The Future of Solar-Powered Architecture

See how students from around the globe are making huge strides toward energy efficiency in this year's U.S. Department of Energy Solar Decathlon.

University of Buffalo's Solar Decathlon Home

The University at Buffalo, State University of New York’s GRoW Home

The “Growlarium” of Buffalo’s GRoW Home acts as a thermal buffer between the indoors and outdoors to regulate temperature and conserve energy. The house won second place at the 2015 Solar Decathlon. In the winter time, the space acts as a greenhouse.

Photo by: Thomas Kelsey/U.S. Department of Energy Solar Decathlon

Thomas Kelsey/U.S. Department of Energy Solar Decathlon

Think of all the ways you wish your house was more efficient, more minimalist, more sustainable, or, maybe, more mobile. Imagine buying that home at IKEA, in a kit you could assemble yourself.

Chances are, there’s a team of students working to solve your housing woes right now, for the 2017 Solar Decathlon, sponsored by the U.S. Department of Energy. Take, for example, the University of Maryland, which is building a modular home that can be easily expanded to accommodate a growing family. Their design, “reACT,” features a mechanical core around which bedrooms and other living areas are bolted into place.
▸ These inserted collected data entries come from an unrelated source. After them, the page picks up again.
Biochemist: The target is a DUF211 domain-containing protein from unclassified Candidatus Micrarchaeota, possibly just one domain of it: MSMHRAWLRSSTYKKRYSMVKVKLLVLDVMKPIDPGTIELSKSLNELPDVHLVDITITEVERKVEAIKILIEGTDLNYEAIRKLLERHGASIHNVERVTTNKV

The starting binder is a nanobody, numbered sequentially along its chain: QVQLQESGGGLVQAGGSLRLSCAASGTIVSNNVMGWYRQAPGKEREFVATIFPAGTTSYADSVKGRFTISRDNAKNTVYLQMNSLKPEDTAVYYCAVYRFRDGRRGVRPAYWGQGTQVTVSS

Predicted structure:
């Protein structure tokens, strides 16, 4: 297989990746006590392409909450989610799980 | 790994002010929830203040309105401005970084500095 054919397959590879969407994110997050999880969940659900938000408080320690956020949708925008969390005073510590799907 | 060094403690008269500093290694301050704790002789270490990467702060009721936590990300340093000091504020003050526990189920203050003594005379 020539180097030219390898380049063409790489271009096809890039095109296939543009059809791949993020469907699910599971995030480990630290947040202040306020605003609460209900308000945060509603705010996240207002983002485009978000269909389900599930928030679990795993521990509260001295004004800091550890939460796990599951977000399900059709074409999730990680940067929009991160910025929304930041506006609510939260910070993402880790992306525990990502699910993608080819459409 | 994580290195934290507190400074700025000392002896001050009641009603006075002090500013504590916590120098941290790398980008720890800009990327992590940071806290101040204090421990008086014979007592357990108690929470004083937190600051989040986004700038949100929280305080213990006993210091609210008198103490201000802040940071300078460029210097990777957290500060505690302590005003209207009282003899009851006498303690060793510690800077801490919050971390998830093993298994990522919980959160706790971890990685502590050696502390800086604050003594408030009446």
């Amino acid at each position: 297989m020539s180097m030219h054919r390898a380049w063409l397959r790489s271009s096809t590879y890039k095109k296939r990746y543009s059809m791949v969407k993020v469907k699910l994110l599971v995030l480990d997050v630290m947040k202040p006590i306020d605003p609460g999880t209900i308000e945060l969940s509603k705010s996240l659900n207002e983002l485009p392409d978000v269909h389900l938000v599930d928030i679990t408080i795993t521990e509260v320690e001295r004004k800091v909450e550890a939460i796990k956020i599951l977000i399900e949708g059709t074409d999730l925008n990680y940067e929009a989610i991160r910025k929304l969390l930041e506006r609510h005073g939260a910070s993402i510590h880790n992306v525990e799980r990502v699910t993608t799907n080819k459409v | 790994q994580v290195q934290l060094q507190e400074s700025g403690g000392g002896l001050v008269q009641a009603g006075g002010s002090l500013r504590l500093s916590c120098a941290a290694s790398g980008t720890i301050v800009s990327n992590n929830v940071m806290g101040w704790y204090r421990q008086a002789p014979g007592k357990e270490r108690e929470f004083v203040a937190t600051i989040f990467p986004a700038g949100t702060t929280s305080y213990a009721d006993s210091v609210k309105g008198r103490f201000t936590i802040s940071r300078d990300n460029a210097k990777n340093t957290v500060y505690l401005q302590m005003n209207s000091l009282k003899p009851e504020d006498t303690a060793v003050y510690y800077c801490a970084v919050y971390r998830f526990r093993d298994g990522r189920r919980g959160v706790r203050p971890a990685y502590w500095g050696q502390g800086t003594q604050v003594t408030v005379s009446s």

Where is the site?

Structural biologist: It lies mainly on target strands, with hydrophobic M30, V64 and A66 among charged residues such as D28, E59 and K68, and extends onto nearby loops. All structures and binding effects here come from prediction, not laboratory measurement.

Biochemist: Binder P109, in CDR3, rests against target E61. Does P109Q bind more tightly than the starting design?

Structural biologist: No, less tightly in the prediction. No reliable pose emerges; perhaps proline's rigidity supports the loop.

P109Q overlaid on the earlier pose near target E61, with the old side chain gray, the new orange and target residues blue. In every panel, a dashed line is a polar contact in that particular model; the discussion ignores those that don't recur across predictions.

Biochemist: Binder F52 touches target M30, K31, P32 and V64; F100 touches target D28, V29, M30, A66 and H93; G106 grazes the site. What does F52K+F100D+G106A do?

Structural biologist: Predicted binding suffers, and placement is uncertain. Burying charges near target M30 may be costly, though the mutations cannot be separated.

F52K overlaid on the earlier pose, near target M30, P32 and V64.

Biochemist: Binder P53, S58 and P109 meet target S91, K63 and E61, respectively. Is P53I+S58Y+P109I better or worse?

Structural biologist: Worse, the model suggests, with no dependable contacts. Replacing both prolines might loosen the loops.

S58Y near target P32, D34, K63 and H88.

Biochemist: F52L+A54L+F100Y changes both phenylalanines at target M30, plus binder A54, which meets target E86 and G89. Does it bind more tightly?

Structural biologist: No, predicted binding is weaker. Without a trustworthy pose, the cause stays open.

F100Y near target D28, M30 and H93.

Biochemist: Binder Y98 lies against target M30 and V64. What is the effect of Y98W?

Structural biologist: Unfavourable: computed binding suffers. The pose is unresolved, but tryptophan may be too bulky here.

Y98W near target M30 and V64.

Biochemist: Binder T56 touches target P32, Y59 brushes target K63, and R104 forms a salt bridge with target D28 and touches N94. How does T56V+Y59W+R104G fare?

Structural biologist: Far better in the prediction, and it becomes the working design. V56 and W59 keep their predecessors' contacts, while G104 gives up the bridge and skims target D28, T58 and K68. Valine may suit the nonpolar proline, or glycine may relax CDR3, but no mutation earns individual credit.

The core and an in-home greenhouse that connects indoor and outdoor spaces will regulate temperature and energy usage throughout the house.
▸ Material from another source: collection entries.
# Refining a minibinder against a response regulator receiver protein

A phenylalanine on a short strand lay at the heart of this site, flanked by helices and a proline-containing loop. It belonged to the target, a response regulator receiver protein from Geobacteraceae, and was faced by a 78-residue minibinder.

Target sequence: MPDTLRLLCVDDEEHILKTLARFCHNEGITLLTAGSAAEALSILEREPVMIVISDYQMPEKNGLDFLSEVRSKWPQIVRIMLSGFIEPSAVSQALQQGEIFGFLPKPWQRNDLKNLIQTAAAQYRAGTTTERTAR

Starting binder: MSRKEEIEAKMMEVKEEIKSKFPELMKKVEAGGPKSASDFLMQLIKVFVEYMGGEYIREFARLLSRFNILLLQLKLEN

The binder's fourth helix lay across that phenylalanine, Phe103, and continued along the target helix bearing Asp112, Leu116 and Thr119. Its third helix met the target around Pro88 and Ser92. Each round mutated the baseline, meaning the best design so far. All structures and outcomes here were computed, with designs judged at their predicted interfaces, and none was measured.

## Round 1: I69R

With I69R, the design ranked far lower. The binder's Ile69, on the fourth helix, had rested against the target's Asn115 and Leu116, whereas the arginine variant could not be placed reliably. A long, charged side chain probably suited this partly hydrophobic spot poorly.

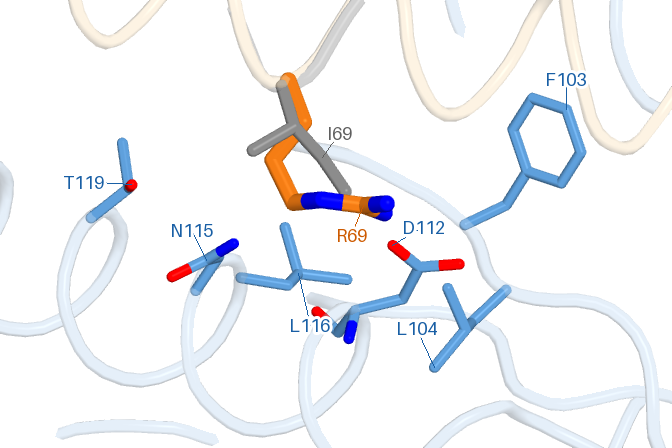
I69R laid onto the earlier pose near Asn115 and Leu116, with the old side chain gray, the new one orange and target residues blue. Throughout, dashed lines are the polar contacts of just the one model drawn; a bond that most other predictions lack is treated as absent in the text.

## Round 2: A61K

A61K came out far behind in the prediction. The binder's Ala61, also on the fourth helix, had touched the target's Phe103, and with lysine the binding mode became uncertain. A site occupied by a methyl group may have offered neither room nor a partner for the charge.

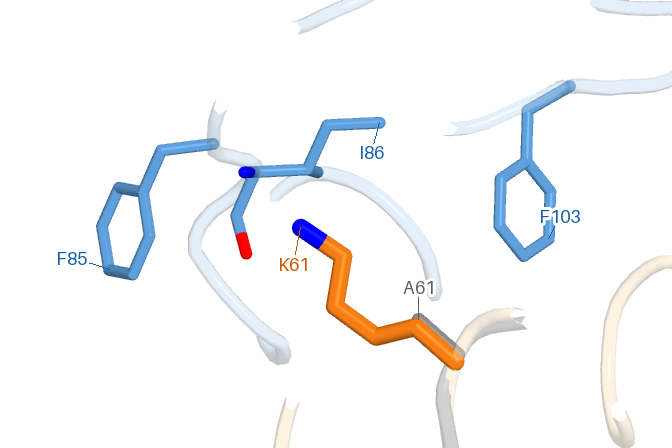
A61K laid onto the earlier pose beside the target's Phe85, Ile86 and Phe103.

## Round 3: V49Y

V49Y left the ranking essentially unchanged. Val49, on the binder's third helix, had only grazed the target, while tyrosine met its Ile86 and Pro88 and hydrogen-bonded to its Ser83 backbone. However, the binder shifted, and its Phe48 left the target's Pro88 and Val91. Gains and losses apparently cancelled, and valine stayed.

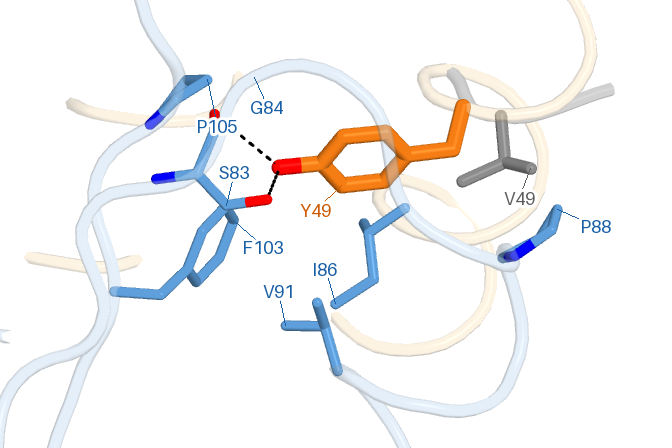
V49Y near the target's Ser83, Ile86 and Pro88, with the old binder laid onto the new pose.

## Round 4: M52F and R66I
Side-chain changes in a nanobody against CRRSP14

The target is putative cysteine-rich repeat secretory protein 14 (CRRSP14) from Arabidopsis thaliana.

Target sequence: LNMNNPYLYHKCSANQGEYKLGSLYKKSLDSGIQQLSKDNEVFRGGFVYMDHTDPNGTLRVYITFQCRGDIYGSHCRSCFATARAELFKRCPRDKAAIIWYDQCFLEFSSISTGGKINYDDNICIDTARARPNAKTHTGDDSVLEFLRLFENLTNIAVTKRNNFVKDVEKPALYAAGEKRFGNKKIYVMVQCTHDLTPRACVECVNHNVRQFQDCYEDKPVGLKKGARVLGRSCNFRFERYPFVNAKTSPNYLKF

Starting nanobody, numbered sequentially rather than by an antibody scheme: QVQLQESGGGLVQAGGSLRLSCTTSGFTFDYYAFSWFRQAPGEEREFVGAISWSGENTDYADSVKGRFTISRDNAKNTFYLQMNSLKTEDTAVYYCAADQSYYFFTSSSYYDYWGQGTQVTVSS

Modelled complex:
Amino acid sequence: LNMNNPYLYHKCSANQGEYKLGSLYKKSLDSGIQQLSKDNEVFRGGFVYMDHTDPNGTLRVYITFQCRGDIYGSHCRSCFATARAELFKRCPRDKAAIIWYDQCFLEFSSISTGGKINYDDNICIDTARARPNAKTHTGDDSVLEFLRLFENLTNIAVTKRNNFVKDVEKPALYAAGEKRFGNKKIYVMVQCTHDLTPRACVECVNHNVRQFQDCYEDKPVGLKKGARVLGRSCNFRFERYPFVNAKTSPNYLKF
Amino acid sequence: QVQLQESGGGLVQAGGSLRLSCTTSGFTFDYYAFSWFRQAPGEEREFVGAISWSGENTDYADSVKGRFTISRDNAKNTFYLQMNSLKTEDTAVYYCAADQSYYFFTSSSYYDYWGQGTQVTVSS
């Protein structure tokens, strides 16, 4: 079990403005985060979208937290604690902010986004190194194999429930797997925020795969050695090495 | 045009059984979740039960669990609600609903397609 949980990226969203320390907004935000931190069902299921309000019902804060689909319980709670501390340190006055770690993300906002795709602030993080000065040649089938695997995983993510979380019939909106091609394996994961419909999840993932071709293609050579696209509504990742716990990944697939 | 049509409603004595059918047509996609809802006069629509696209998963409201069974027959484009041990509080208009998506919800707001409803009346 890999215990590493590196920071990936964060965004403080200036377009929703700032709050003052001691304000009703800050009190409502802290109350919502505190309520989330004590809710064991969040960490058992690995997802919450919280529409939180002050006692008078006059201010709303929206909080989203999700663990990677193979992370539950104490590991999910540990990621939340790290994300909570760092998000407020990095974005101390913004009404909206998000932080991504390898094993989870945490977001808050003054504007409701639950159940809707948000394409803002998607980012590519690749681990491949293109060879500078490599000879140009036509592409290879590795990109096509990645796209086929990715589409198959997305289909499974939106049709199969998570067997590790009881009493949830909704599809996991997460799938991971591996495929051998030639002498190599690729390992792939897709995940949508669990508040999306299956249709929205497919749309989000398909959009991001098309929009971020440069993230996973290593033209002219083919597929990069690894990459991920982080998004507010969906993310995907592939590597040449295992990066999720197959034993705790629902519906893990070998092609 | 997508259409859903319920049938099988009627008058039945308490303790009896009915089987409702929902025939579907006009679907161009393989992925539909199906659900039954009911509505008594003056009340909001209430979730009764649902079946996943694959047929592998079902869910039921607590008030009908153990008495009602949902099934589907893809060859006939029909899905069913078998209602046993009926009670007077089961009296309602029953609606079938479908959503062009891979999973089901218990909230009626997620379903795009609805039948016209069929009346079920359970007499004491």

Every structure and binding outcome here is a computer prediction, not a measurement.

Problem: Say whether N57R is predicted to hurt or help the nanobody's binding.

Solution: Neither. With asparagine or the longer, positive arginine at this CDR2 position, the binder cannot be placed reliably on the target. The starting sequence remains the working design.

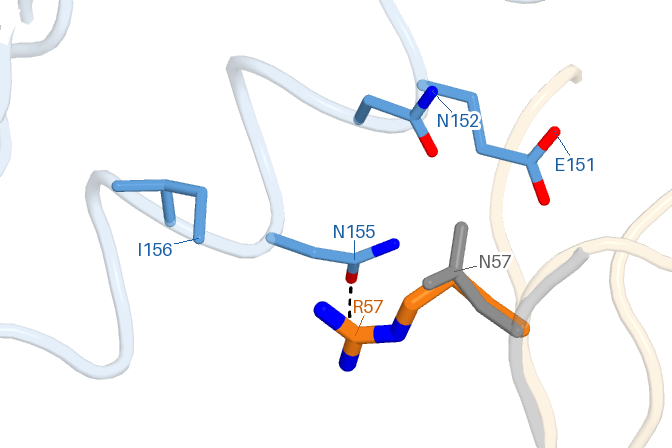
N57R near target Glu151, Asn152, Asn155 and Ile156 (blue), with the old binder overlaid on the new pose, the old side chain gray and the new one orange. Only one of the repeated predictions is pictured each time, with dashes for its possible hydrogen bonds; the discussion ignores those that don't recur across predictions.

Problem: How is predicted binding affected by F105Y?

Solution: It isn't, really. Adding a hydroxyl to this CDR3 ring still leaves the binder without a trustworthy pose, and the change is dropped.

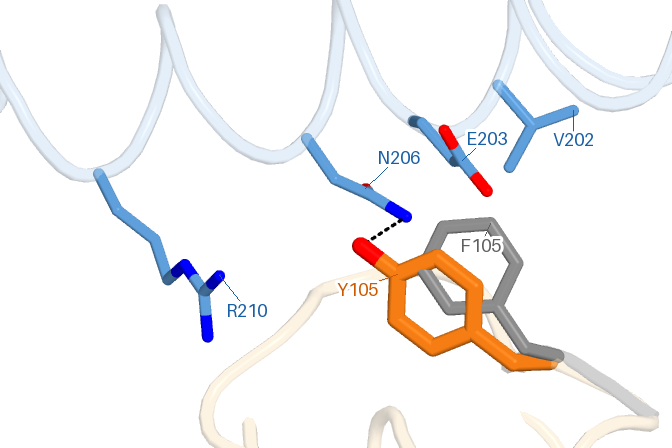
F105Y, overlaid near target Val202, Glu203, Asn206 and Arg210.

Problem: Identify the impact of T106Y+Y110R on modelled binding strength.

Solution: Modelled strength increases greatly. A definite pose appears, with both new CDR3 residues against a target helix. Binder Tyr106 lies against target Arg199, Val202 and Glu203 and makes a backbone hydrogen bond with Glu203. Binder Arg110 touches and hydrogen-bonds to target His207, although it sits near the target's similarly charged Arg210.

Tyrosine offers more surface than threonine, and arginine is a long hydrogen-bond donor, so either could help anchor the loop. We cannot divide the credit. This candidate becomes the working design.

University of Maryland Solar Decathlon home

University of Maryland reACT Design

The University of Maryland’s home, reACT, is a flexible, off-the-grid modular home designed around a central “spine” that allows for relatively easy additions. The team hopes its adaptable model could be scalable to accommodate a wide range of family sizes and other uses. An indoor hydroponic wall, outdoor veggie garden, and movable green wall that can be brought inside in the winter time will help make this home’s future occupants more self-sufficient for food in addition to energy.

Photo by: University of Maryland

University of Maryland

The goal is for no energy to be wasted. That’s one of the features the University of Maryland—and 12 other teams from the U.S., Netherlands, and Switzerland—will be tested on when they ship and rebuild their home for the competition in Denver in October. Teams will have to show that their houses produce as much, if not more, energy than they consume.

“Construction is the biggest contributor to waste energy, so we’re trying to show people another way in which houses can be built,” says Alla Elmahadi, a 26-year-old architecture and real estate development student from the United Kingdom. She’s the architecture construction manager for the Maryland team. “You don’t have to sacrifice the architecture of the house [to make it efficient]—it can be as beautiful as it can be used in a very efficient way.”

A team of students from the University of California at Berkeley and University of Denver has designed a house model that can be stacked three units high to accommodate multiple families on long, skinny infill lots in urban areas, where a more traditional house likely wouldn’t fit.

University of California Solar Decathlon home

University of California at Berkeley and University of Denver’s RISE

Built for long, narrow spaces, RISE has windows on two walls instead of all four. Identical units can be stacked three high without altering the structure of the home, so it can easily become a multi-family home. The large and open staircase was intentional: The team wants to facilitate community between neighbors.

Photo by: University of California at Berkeley/University of Denver

University of California at Berkeley/University of Denver

Their design, called RISE, has features like air-filtering countertops, wool insulation, a rooftop deck accessed by a wide staircase, and a flexible floorplan, thanks to moving walls homeowners can adjust to triple the living room space and shrink the bedroom when desired. The team has been working on the project for two years. In early 2016, the Berkeley students split up into groups with drawing materials and pieces of cardboard to start building model designs, says 21-year-old Joan Gibbons, a junior civil engineering major. She and many other Berkeley students are spending part of the summer in Colorado with University of Denver students to build and rebuild the house in preparation for the competition in October. Afterward, both RISE and reACT will be donated, and real families will live in the houses.

From Oct. 5 to 15, the teams will showcase their homes in Denver at the 61st and Peña Station on the University of Colorado commuter rail. They'll put their homes to the test for tasks like driving an electric car charged via the home’s solar system, and compete for cash prizes up to $300,000.

The public is invited to attend the competition to learn more about sustainable design and net-zero housing, and to tour these innovative homes. The U.C. Berkeley and Denver team plans to host family game nights in their house, to show people what it would really be like to live there.

“Our design provides awareness of what’s [possible],” says Jack Ross, the 26-year-old University of Denver grad student leading the team. “We’re teaching people about technologies they didn’t know they wanted.”